Multiplication of (pluri-)canonical ring

Question

Let $X$ be a smooth projective variety. One uses the so-called (pluri-)canonical ring $R(X) = \bigoplus_{m \geq 0} H^0(X,\omega_X^{\otimes m})$ to define the canonical model $X^{\text{can}}$ of $X$. Just because of the resemblence with the tensor algebra, I had always thought that the multiplication on $R(X)$ was given by $$ \left( \sum_i s_i \right) \cdot \left( \sum_j t_j\right ) = \sum_n \sum_{i+j= n} (s_i \cdot t_j),$$ where the multiplication $s_i \cdot t_j$ is induced by the tensor product. Since that would not result in a commutative ring, I was certainly mistaken and am now looking for the actual multiplication. I checked several sources (including Mumford's original paper where he first defines this ring), but all these sources never spell out the multiplication or just claim that it has an obvious one. While I will probably agree a posteriori that there was an obvious multiplication that I seem to overlook, I just do not see it at the moment and would therefore be grateful for someone to clarify this little problem.

Answer 1

I think the point is that a section of a line bundle is uniquely determined by the divisor given by $\{s=0\}$. This is the divisor line bundle correspondence.
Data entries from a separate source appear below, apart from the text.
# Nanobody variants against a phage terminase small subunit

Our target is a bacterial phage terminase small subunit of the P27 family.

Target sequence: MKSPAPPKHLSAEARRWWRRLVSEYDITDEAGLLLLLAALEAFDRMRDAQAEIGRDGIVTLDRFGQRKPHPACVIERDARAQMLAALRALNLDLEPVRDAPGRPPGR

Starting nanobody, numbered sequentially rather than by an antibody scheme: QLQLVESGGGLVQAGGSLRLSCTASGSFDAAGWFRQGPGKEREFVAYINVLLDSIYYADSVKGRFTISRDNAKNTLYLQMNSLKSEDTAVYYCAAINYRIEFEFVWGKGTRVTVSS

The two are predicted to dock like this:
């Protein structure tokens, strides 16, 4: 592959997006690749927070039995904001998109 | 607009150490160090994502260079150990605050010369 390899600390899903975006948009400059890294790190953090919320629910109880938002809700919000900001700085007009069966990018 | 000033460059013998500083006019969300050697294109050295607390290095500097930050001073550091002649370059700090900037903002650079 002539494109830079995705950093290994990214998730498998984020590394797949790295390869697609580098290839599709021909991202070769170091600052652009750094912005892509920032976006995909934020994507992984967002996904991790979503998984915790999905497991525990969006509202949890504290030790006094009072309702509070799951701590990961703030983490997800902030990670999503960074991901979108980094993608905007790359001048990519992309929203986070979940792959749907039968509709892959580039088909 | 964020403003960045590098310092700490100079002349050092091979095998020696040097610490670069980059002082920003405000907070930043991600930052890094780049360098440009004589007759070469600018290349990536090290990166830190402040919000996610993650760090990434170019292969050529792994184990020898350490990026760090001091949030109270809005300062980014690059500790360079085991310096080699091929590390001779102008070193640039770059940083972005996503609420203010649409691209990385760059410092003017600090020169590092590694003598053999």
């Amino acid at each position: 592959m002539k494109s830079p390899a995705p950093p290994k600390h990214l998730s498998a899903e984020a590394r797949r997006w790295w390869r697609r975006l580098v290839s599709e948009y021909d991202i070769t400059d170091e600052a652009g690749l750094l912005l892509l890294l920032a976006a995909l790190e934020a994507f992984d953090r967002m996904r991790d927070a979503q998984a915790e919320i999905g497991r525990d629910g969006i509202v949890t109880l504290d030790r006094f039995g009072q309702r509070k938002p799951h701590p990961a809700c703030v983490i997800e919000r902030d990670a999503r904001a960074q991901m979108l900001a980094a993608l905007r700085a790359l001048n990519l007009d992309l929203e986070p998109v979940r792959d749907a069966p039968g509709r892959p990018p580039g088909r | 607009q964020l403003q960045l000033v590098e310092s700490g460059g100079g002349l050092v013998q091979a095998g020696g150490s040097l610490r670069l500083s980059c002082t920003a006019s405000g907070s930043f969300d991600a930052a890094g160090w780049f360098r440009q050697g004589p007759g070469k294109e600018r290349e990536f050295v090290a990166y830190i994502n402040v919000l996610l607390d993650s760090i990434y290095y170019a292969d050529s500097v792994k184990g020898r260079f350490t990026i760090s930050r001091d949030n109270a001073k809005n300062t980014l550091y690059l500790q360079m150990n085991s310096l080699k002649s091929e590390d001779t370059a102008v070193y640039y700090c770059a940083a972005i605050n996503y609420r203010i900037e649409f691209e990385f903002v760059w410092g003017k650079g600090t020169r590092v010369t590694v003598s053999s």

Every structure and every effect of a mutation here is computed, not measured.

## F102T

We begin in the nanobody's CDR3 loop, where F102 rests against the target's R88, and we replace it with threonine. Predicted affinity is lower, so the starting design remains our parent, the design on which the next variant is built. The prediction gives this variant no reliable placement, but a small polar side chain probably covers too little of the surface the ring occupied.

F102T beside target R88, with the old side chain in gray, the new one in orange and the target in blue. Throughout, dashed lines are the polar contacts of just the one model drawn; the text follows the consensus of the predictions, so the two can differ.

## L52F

Given the sections, we get a divisor $D_{1}$ linearly equivelant to $nK_X$ and a divisor $D_2$ linearly equivelant to $mK_{X}$. Then, the divisor $D_1+ D_2$ is linearly equivelant to $(n+m)K_X$. This corresponding section is determined by the divisor $$D_1 + D_2$$ (not the class of the divisor in the picard group but the class in the formal abelian group of divisors). Then, the machinery of the divisor-line bundle correspondence gives a section of $\otimes^{m+n}K_{X}$ whose vanishing is exactly $D_1+D_{2}$.

Matt E's answer gives a very nice explanation of this correspondance here Divisor -- line bundle correspondence in algebraic geometry. See the last few paragraphs of the answer.